How to Set Solar Radiation in FloTHERM
This KB article seeks to address questions such as:
How do I set solar radiation in FloTHERM?
What angle value should be entered under 'Model Orientation From North'?
How do I define a solar load?
Do I need to provide a solar reflectivity and emissivity for my surface attributes?
To include solar radiation in a FloTHERM model, toggle on 'Solar Radiation' under the Model Set Up tab. It is important to turn on thermal radiation as well; otherwise, the model will appear too hot.
Select 'Click to Edit' to open the Solar Configuration Window.
'Model Orientation From North' is the first setting that needs to be defined. This allows the user to identify where North is in the corresponding project.
If the gravity is set to -Y direction for the project, then the X or Z axis will be used to define the model's orientation. If North lined up with the Z axis for example, set the 'Angle Measured From' to 'Z Axis' and leave the default angle of 0 deg. If North doesn't lie along an axis, use the angle to define this location from either the X or Z axis.
The next section of the Solar Configuration Window defines solar position using latitude, date, and solar time.
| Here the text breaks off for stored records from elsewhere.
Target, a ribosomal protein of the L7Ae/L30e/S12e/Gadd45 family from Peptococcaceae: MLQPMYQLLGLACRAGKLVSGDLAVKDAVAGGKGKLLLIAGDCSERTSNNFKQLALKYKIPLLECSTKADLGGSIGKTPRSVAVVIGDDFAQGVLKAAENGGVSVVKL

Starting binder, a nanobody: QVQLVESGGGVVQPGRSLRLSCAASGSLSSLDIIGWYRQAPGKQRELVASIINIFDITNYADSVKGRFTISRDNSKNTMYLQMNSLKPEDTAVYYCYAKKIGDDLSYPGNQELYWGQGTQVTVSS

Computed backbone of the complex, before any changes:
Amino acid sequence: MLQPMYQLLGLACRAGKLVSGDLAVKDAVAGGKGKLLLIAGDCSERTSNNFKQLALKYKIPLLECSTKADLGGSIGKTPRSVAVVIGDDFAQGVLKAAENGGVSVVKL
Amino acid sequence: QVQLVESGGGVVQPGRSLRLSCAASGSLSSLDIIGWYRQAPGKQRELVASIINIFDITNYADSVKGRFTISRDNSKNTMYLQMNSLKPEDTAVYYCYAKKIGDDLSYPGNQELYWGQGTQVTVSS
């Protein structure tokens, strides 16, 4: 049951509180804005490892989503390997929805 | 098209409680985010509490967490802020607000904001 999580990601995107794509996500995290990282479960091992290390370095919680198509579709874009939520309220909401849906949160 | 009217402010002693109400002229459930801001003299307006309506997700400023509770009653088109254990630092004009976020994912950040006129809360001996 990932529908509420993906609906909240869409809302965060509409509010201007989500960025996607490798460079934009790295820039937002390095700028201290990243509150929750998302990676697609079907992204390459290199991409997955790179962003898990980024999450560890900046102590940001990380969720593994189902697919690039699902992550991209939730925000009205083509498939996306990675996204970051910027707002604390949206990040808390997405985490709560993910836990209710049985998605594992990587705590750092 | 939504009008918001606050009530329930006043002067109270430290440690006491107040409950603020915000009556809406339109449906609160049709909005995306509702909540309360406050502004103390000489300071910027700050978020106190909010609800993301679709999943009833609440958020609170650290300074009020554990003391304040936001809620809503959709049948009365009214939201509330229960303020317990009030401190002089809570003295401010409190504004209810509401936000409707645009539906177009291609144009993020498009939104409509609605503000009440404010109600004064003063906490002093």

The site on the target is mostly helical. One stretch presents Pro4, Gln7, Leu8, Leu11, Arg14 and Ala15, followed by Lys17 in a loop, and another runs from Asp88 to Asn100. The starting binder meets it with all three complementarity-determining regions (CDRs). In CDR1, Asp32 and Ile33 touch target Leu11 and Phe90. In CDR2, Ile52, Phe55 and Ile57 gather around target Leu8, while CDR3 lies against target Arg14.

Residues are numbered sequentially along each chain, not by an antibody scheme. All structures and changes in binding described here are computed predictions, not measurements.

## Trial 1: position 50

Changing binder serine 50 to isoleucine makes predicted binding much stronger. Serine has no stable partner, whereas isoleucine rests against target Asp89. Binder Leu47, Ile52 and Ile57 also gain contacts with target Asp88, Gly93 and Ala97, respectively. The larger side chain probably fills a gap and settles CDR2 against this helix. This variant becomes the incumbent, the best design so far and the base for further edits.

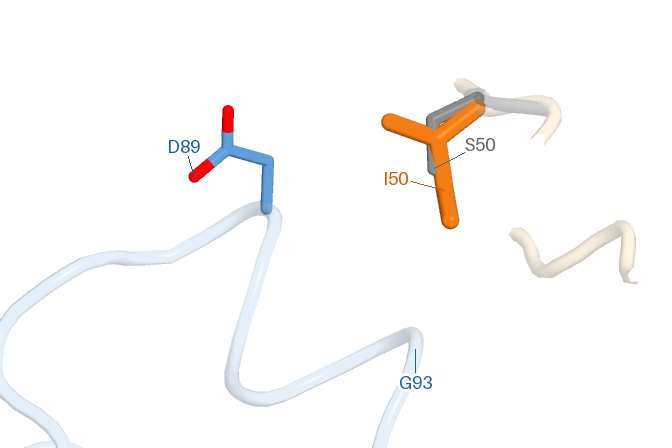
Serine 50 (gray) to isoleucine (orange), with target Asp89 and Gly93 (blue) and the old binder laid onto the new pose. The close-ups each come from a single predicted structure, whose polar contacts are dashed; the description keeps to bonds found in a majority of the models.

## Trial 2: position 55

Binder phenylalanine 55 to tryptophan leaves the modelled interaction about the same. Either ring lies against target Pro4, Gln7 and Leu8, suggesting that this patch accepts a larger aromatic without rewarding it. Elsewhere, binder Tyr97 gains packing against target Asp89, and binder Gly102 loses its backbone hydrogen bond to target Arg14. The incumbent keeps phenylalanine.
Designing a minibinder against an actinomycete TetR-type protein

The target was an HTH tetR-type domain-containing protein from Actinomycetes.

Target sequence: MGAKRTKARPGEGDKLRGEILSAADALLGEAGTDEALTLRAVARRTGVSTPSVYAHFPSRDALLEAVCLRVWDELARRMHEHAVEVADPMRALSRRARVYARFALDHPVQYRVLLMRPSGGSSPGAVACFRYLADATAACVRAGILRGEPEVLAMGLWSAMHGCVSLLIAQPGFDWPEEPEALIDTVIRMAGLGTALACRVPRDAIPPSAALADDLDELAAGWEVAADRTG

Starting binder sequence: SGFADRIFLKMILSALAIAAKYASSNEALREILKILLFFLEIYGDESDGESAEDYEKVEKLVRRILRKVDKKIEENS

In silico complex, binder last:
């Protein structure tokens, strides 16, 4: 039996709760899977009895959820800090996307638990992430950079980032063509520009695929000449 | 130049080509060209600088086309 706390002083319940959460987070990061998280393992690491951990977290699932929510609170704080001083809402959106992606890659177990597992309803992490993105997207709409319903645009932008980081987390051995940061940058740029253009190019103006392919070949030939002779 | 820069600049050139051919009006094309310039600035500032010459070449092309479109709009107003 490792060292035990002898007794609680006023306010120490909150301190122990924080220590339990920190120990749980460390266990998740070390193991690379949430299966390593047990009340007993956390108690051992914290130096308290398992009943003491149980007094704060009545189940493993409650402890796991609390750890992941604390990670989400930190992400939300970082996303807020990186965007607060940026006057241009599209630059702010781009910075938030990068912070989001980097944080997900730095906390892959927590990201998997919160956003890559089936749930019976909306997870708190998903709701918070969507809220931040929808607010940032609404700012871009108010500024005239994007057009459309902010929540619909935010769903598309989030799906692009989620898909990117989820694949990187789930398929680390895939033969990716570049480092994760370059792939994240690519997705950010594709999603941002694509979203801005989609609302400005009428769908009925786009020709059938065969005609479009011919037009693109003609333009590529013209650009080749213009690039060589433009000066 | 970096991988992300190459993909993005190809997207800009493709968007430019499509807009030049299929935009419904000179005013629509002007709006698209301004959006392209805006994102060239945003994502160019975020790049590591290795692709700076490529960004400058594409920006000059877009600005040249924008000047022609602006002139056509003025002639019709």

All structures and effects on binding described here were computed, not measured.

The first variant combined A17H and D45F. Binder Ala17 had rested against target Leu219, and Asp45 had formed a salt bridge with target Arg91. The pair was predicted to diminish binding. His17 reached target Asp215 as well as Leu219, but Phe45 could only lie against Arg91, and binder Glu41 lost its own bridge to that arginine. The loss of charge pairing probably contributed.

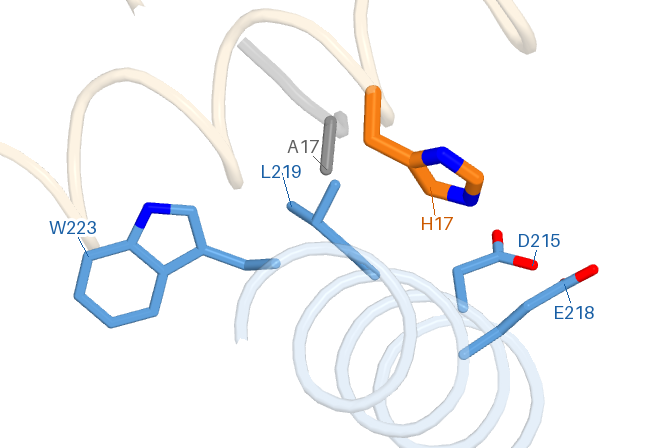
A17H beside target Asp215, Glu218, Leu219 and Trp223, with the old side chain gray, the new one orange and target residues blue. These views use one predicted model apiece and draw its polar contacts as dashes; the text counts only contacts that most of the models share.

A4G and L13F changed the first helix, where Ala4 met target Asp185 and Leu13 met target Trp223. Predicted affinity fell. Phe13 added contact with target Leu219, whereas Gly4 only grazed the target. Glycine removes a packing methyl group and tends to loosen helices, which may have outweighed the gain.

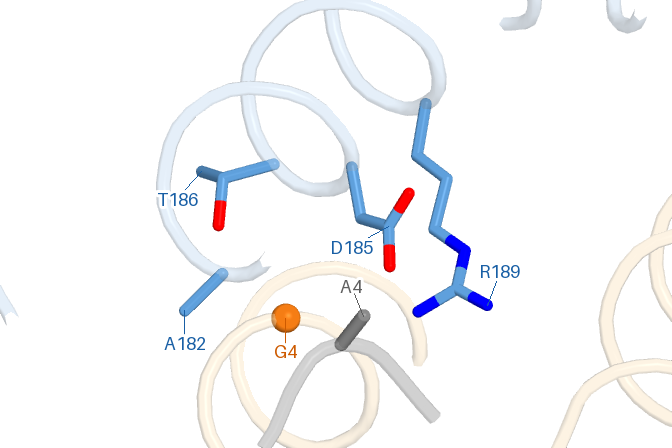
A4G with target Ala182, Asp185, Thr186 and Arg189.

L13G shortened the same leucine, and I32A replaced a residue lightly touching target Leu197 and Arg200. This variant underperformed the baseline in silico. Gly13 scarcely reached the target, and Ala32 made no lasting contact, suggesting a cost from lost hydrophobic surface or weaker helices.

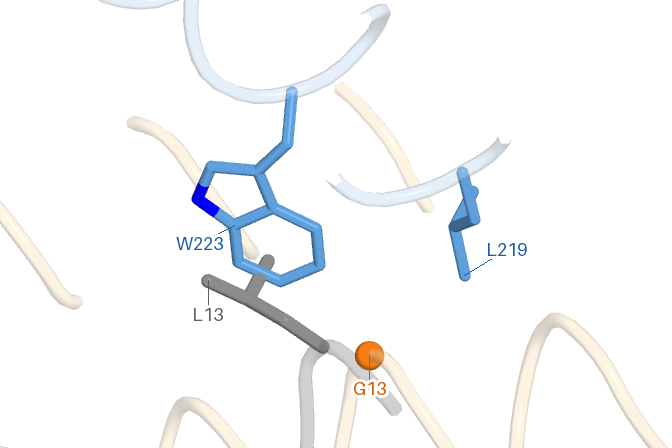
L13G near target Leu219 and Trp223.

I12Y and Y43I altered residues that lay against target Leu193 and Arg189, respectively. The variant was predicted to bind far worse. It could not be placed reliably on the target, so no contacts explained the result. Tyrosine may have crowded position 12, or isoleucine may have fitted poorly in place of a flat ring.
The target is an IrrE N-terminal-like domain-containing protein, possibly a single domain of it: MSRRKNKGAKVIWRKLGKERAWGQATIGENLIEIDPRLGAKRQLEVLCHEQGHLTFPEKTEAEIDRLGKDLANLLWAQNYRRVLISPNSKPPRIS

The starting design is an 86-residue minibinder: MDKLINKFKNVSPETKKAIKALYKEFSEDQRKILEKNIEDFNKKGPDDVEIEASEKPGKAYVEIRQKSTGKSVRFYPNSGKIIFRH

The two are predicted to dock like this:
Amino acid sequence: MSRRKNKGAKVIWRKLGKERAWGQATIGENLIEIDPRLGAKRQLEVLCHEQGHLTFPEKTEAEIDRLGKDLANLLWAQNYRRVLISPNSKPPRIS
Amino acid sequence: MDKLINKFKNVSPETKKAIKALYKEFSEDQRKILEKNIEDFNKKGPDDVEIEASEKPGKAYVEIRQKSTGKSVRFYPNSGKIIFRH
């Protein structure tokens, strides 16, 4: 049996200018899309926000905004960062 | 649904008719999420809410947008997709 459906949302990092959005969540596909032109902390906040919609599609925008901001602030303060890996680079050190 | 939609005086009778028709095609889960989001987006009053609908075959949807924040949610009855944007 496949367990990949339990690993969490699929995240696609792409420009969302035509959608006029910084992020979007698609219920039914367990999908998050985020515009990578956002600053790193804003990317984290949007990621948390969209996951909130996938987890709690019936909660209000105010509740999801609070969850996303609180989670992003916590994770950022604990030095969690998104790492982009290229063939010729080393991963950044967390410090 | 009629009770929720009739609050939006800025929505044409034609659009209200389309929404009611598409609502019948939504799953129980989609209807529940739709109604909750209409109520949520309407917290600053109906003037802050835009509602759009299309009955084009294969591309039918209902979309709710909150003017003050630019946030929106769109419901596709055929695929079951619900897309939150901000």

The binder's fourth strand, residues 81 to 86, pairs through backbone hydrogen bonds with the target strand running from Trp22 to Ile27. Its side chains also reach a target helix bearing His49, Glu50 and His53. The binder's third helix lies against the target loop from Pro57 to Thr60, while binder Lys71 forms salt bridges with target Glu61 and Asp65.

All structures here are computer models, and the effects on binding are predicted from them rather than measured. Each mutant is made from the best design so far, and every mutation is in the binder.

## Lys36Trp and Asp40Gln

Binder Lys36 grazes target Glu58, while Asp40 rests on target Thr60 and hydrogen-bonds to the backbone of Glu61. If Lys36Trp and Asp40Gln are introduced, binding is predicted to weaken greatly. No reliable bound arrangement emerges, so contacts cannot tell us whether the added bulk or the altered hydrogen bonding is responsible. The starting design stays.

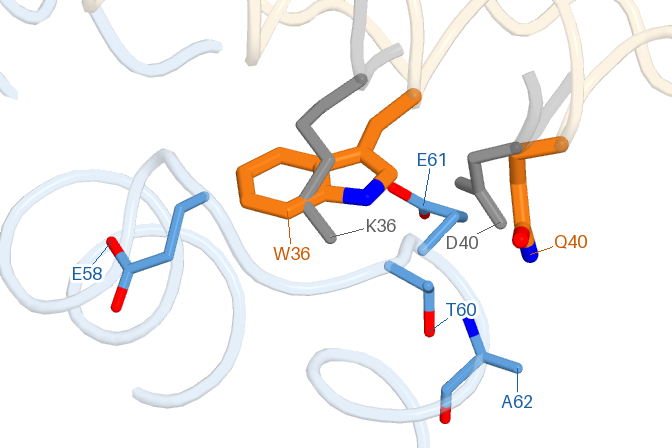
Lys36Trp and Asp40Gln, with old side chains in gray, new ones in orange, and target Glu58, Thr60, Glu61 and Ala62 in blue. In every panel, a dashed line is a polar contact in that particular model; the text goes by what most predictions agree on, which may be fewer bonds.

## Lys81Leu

For this example, the latitude will be set to 30.25 degrees for Austin, Texas. Additionally, the date will be set to November 20th, 2018 with a mean solar time (clock time) of 07:00:00. These settings are used to calculate the azimuth angle and solar altitude.
Note: The mean solar time may not be the same as local time. The user may want to find a website or program that converts local time to mean solar time for accurate analysis.
Note: The solar time is a 24- hour clock, so 4PM would look like 16:00:00. Keep in mind that Command Center scenarios can be used to look at solar radiation over various times, such as throughout the day.
If solar intensity/load data is available, this can be defined using the solar intensity option for 'Solar Calculation Type.' Notice this value is applied at the calculated location (Azimuth Angle and Solar Altitude).
As an alternative, FloTHERM can calculate a solar intensity if the 'Solar Calculation Type' is set to cloudiness. This calculated value is based on the entered latitude, date, and solar time. A 'cloudiness' of 0 is clear skies, and this value can be adjusted to capture the expected cloud coverage, up to a value of 1. Therefore, the calculated solar intensity is reduced by the defined cloudiness.
As shown below, the calculated solar intensity with zero cloudiness is about 100W/m^2.
If the cloudiness is set to 0.3, the calculated solar intensity is reduced by 30%, to about 70W/m^2.
Notice for either case, the solar vector is displayed in yellow in the upper right hand corner of the Visual Editor.
There are a couple attributes that need to be applied in the model prior to solving.
Make sure components have an associated material attribute so they can conduct heat. Additionally, apply a surface attribute to define a solar reflectivity and emissivity.
Solar reflectivity only applies when solar radiation is turned on. This determines how much of the solar load is being applied to the system. If an object has a solar reflectivity of 0.5 then only 50% of the solar load for that object is applied. The reflected solar radiation is removed from the system. Solar radiation is like applying a collapsed source SmartPart to parts in your model.
Setting an emissivity comes in for regular radiation, which again, should be turned on whenever there is solar radiation being modelled. The emissivity encompasses surface finishes and roughness of a part. This value will determine how much the object will radiate; the lower the emissivity, the less radiative heat transfer.
Note: Color, Shininess, and Brightness are settings for changing only the visual representation of the model.
Lastly, a radiation attribute needs to be applied to object surfaces as necessary to be included in the thermal radiation calculation.